Task brief:
Could you retype all of the records exactly, leaving out every picture?

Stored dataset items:
-*-
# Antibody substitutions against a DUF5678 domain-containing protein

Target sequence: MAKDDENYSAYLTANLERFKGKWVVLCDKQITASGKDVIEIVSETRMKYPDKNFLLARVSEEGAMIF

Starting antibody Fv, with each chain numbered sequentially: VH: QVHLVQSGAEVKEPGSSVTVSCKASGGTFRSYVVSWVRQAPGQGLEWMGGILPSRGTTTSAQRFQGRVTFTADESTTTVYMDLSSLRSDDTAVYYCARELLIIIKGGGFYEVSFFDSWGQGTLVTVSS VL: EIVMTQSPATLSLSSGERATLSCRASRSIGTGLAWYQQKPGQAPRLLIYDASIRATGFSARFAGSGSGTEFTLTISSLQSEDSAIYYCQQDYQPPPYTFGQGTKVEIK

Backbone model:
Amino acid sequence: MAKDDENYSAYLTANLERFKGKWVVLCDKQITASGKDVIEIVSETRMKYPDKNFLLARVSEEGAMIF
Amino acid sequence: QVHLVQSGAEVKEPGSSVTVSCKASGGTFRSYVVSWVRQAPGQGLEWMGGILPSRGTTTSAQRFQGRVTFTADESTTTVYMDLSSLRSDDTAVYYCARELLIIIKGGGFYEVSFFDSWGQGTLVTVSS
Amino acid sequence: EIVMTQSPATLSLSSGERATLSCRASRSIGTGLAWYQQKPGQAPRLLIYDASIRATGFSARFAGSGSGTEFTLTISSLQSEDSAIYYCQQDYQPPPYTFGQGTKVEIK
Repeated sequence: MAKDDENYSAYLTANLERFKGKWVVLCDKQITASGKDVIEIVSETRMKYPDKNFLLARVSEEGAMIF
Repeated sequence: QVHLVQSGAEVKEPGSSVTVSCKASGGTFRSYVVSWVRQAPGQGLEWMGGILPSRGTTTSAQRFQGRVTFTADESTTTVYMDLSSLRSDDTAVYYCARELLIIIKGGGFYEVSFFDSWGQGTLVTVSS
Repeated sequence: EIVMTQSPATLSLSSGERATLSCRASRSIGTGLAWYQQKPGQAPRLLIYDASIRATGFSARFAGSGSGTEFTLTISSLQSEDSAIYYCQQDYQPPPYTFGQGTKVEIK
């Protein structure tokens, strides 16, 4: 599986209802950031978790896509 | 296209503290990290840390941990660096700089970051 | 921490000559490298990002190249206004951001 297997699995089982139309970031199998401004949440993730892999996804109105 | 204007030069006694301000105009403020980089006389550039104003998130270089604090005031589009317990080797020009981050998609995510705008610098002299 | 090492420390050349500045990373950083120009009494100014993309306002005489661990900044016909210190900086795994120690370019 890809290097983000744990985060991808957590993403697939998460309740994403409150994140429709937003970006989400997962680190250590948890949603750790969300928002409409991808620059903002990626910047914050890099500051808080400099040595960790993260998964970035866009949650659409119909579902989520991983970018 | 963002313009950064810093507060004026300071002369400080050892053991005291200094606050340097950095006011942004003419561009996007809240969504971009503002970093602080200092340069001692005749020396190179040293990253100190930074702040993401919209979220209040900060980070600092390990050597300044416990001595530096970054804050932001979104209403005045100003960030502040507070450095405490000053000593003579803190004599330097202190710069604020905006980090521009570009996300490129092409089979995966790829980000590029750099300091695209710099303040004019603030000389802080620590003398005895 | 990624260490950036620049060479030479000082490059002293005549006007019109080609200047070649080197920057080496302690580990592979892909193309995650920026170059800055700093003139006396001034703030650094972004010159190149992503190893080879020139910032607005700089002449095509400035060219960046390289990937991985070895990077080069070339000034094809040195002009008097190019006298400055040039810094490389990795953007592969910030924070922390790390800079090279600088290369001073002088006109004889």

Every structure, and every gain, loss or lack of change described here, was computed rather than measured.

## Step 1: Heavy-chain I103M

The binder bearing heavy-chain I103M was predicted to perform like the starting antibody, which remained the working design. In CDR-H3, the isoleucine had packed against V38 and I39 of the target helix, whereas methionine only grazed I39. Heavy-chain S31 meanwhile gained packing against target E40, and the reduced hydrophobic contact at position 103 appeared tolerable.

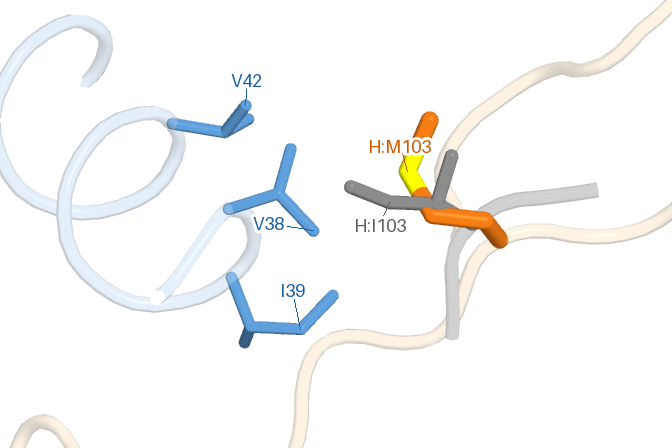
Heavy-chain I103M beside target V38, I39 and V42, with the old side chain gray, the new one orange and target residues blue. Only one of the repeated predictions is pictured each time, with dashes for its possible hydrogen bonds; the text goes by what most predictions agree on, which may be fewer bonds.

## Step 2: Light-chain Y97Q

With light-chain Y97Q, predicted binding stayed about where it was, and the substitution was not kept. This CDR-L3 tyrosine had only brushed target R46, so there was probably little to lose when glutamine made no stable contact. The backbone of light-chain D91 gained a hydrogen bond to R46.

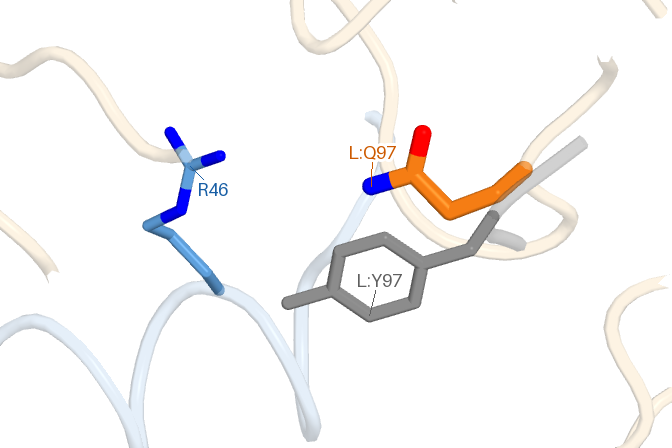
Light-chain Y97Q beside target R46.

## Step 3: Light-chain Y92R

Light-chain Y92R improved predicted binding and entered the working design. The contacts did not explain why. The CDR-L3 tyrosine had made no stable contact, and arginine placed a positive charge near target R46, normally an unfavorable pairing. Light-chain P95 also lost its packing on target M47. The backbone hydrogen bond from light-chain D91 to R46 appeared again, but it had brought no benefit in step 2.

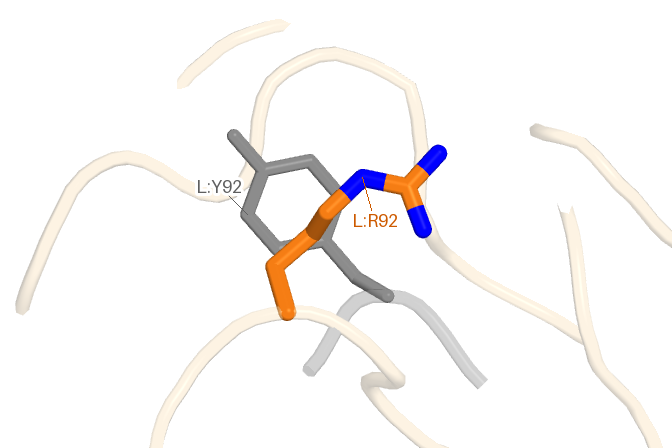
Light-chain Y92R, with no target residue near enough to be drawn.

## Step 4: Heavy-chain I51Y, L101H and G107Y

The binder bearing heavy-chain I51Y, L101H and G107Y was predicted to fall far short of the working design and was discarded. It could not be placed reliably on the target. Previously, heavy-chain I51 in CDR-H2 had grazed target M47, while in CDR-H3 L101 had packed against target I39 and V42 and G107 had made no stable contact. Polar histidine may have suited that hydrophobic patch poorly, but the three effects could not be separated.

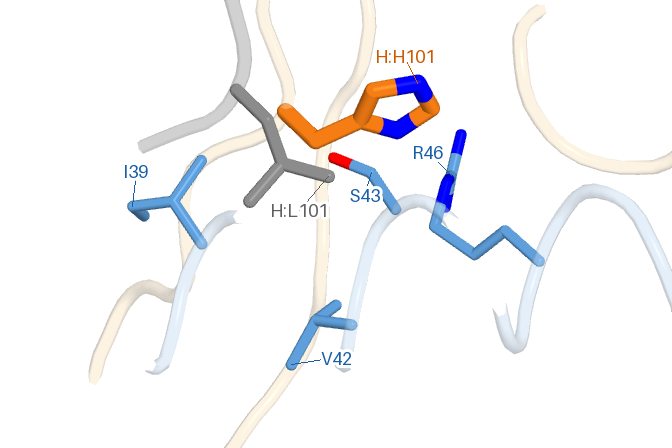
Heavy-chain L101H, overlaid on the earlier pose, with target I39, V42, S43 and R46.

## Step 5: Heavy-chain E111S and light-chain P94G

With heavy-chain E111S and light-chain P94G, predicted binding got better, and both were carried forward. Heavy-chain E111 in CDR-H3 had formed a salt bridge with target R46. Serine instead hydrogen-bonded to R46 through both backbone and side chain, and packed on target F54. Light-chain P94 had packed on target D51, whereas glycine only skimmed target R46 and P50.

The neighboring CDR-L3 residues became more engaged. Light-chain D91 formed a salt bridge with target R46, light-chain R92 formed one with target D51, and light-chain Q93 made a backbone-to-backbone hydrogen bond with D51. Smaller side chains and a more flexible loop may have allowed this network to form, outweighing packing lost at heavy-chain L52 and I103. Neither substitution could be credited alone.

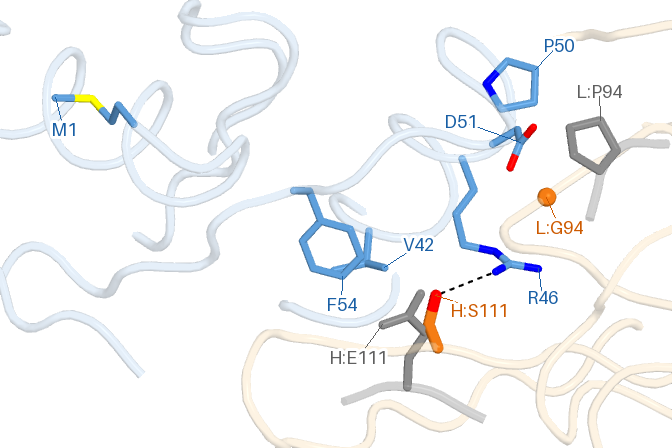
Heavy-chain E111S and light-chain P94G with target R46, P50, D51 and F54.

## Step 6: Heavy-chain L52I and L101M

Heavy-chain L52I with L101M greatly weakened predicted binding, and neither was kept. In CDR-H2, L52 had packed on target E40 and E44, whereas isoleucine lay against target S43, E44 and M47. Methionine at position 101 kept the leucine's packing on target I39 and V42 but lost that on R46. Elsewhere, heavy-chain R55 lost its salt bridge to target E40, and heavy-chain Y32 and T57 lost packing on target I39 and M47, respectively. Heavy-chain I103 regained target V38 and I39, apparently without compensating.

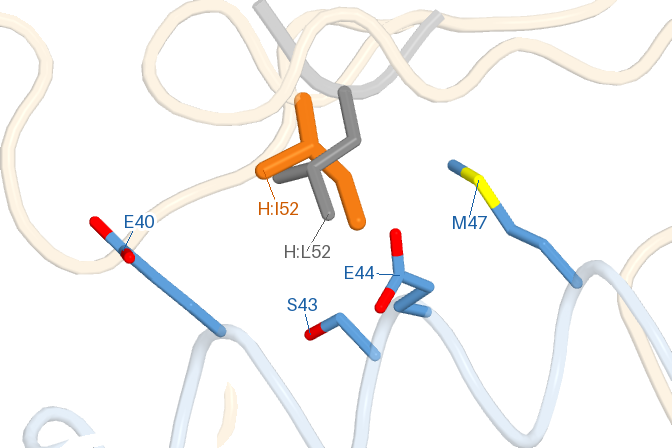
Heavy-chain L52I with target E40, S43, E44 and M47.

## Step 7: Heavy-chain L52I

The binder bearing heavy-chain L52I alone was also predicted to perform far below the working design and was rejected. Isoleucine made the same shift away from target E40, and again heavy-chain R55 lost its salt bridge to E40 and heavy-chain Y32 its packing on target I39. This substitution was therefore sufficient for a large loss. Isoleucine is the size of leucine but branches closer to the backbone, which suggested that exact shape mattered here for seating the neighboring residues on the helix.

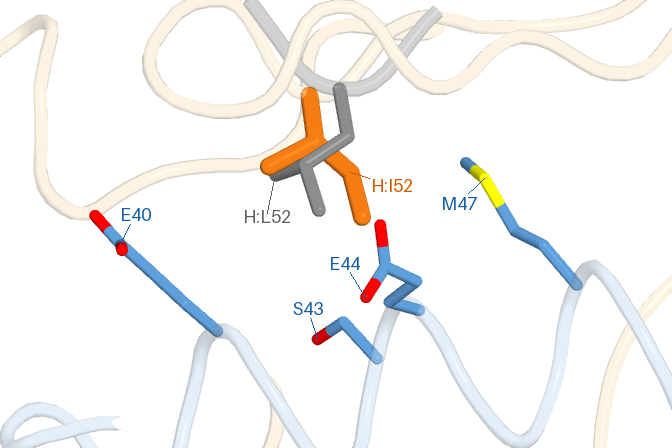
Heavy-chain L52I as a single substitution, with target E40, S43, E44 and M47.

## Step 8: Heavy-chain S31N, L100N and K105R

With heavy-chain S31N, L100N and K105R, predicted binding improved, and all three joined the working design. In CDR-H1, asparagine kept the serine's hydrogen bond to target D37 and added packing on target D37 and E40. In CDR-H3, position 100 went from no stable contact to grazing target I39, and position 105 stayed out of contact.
-*-
Reply to the exercise:
# Antibody substitutions against a DUF5678 domain-containing protein

Target sequence: MAKDDENYSAYLTANLERFKGKWVVLCDKQITASGKDVIEIVSETRMKYPDKNFLLARVSEEGAMIF

Starting antibody Fv, with each chain numbered sequentially: VH: QVHLVQSGAEVKEPGSSVTVSCKASGGTFRSYVVSWVRQAPGQGLEWMGGILPSRGTTTSAQRFQGRVTFTADESTTTVYMDLSSLRSDDTAVYYCARELLIIIKGGGFYEVSFFDSWGQGTLVTVSS VL: EIVMTQSPATLSLSSGERATLSCRASRSIGTGLAWYQQKPGQAPRLLIYDASIRATGFSARFAGSGSGTEFTLTISSLQSEDSAIYYCQQDYQPPPYTFGQGTKVEIK

Backbone model:
Amino acid sequence: MAKDDENYSAYLTANLERFKGKWVVLCDKQITASGKDVIEIVSETRMKYPDKNFLLARVSEEGAMIF
Amino acid sequence: QVHLVQSGAEVKEPGSSVTVSCKASGGTFRSYVVSWVRQAPGQGLEWMGGILPSRGTTTSAQRFQGRVTFTADESTTTVYMDLSSLRSDDTAVYYCARELLIIIKGGGFYEVSFFDSWGQGTLVTVSS
Amino acid sequence: EIVMTQSPATLSLSSGERATLSCRASRSIGTGLAWYQQKPGQAPRLLIYDASIRATGFSARFAGSGSGTEFTLTISSLQSEDSAIYYCQQDYQPPPYTFGQGTKVEIK
Repeated sequence: MAKDDENYSAYLTANLERFKGKWVVLCDKQITASGKDVIEIVSETRMKYPDKNFLLARVSEEGAMIF
Repeated sequence: QVHLVQSGAEVKEPGSSVTVSCKASGGTFRSYVVSWVRQAPGQGLEWMGGILPSRGTTTSAQRFQGRVTFTADESTTTVYMDLSSLRSDDTAVYYCARELLIIIKGGGFYEVSFFDSWGQGTLVTVSS
Repeated sequence: EIVMTQSPATLSLSSGERATLSCRASRSIGTGLAWYQQKPGQAPRLLIYDASIRATGFSARFAGSGSGTEFTLTISSLQSEDSAIYYCQQDYQPPPYTFGQGTKVEIK
């Protein structure tokens, strides 16, 4: 599986209802950031978790896509 | 296209503290990290840390941990660096700089970051 | 921490000559490298990002190249206004951001 297997699995089982139309970031199998401004949440993730892999996804109105 | 204007030069006694301000105009403020980089006389550039104003998130270089604090005031589009317990080797020009981050998609995510705008610098002299 | 090492420390050349500045990373950083120009009494100014993309306002005489661990900044016909210190900086795994120690370019 890809290097983000744990985060991808957590993403697939998460309740994403409150994140429709937003970006989400997962680190250590948890949603750790969300928002409409991808620059903002990626910047914050890099500051808080400099040595960790993260998964970035866009949650659409119909579902989520991983970018 | 963002313009950064810093507060004026300071002369400080050892053991005291200094606050340097950095006011942004003419561009996007809240969504971009503002970093602080200092340069001692005749020396190179040293990253100190930074702040993401919209979220209040900060980070600092390990050597300044416990001595530096970054804050932001979104209403005045100003960030502040507070450095405490000053000593003579803190004599330097202190710069604020905006980090521009570009996300490129092409089979995966790829980000590029750099300091695209710099303040004019603030000389802080620590003398005895 | 990624260490950036620049060479030479000082490059002293005549006007019109080609200047070649080197920057080496302690580990592979892909193309995650920026170059800055700093003139006396001034703030650094972004010159190149992503190893080879020139910032607005700089002449095509400035060219960046390289990937991985070895990077080069070339000034094809040195002009008097190019006298400055040039810094490389990795953007592969910030924070922390790390800079090279600088290369001073002088006109004889």

Every structure, and every gain, loss or lack of change described here, was computed rather than measured.

## Step 1: Heavy-chain I103M

The binder bearing heavy-chain I103M was predicted to perform like the starting antibody, which remained the working design. In CDR-H3, the isoleucine had packed against V38 and I39 of the target helix, whereas methionine only grazed I39. Heavy-chain S31 meanwhile gained packing against target E40, and the reduced hydrophobic contact at position 103 appeared tolerable.

Heavy-chain I103M beside target V38, I39 and V42, with the old side chain gray, the new one orange and target residues blue. Only one of the repeated predictions is pictured each time, with dashes for its possible hydrogen bonds; the text goes by what most predictions agree on, which may be fewer bonds.

## Step 2: Light-chain Y97Q

With light-chain Y97Q, predicted binding stayed about where it was, and the substitution was not kept. This CDR-L3 tyrosine had only brushed target R46, so there was probably little to lose when glutamine made no stable contact. The backbone of light-chain D91 gained a hydrogen bond to R46.

Light-chain Y97Q beside target R46.

## Step 3: Light-chain Y92R

Light-chain Y92R improved predicted binding and entered the working design. The contacts did not explain why. The CDR-L3 tyrosine had made no stable contact, and arginine placed a positive charge near target R46, normally an unfavorable pairing. Light-chain P95 also lost its packing on target M47. The backbone hydrogen bond from light-chain D91 to R46 appeared again, but it had brought no benefit in step 2.

Light-chain Y92R, with no target residue near enough to be drawn.

## Step 4: Heavy-chain I51Y, L101H and G107Y

The binder bearing heavy-chain I51Y, L101H and G107Y was predicted to fall far short of the working design and was discarded. It could not be placed reliably on the target. Previously, heavy-chain I51 in CDR-H2 had grazed target M47, while in CDR-H3 L101 had packed against target I39 and V42 and G107 had made no stable contact. Polar histidine may have suited that hydrophobic patch poorly, but the three effects could not be separated.

Heavy-chain L101H, overlaid on the earlier pose, with target I39, V42, S43 and R46.

## Step 5: Heavy-chain E111S and light-chain P94G

With heavy-chain E111S and light-chain P94G, predicted binding got better, and both were carried forward. Heavy-chain E111 in CDR-H3 had formed a salt bridge with target R46. Serine instead hydrogen-bonded to R46 through both backbone and side chain, and packed on target F54. Light-chain P94 had packed on target D51, whereas glycine only skimmed target R46 and P50.

The neighboring CDR-L3 residues became more engaged. Light-chain D91 formed a salt bridge with target R46, light-chain R92 formed one with target D51, and light-chain Q93 made a backbone-to-backbone hydrogen bond with D51. Smaller side chains and a more flexible loop may have allowed this network to form, outweighing packing lost at heavy-chain L52 and I103. Neither substitution could be credited alone.

Heavy-chain E111S and light-chain P94G with target R46, P50, D51 and F54.

## Step 6: Heavy-chain L52I and L101M

Heavy-chain L52I with L101M greatly weakened predicted binding, and neither was kept. In CDR-H2, L52 had packed on target E40 and E44, whereas isoleucine lay against target S43, E44 and M47. Methionine at position 101 kept the leucine's packing on target I39 and V42 but lost that on R46. Elsewhere, heavy-chain R55 lost its salt bridge to target E40, and heavy-chain Y32 and T57 lost packing on target I39 and M47, respectively. Heavy-chain I103 regained target V38 and I39, apparently without compensating.

Heavy-chain L52I with target E40, S43, E44 and M47.

## Step 7: Heavy-chain L52I

The binder bearing heavy-chain L52I alone was also predicted to perform far below the working design and was rejected. Isoleucine made the same shift away from target E40, and again heavy-chain R55 lost its salt bridge to E40 and heavy-chain Y32 its packing on target I39. This substitution was therefore sufficient for a large loss. Isoleucine is the size of leucine but branches closer to the backbone, which suggested that exact shape mattered here for seating the neighboring residues on the helix.

Heavy-chain L52I as a single substitution, with target E40, S43, E44 and M47.

## Step 8: Heavy-chain S31N, L100N and K105R

With heavy-chain S31N, L100N and K105R, predicted binding improved, and all three joined the working design. In CDR-H1, asparagine kept the serine's hydrogen bond to target D37 and added packing on target D37 and E40. In CDR-H3, position 100 went from no stable contact to grazing target I39, and position 105 stayed out of contact.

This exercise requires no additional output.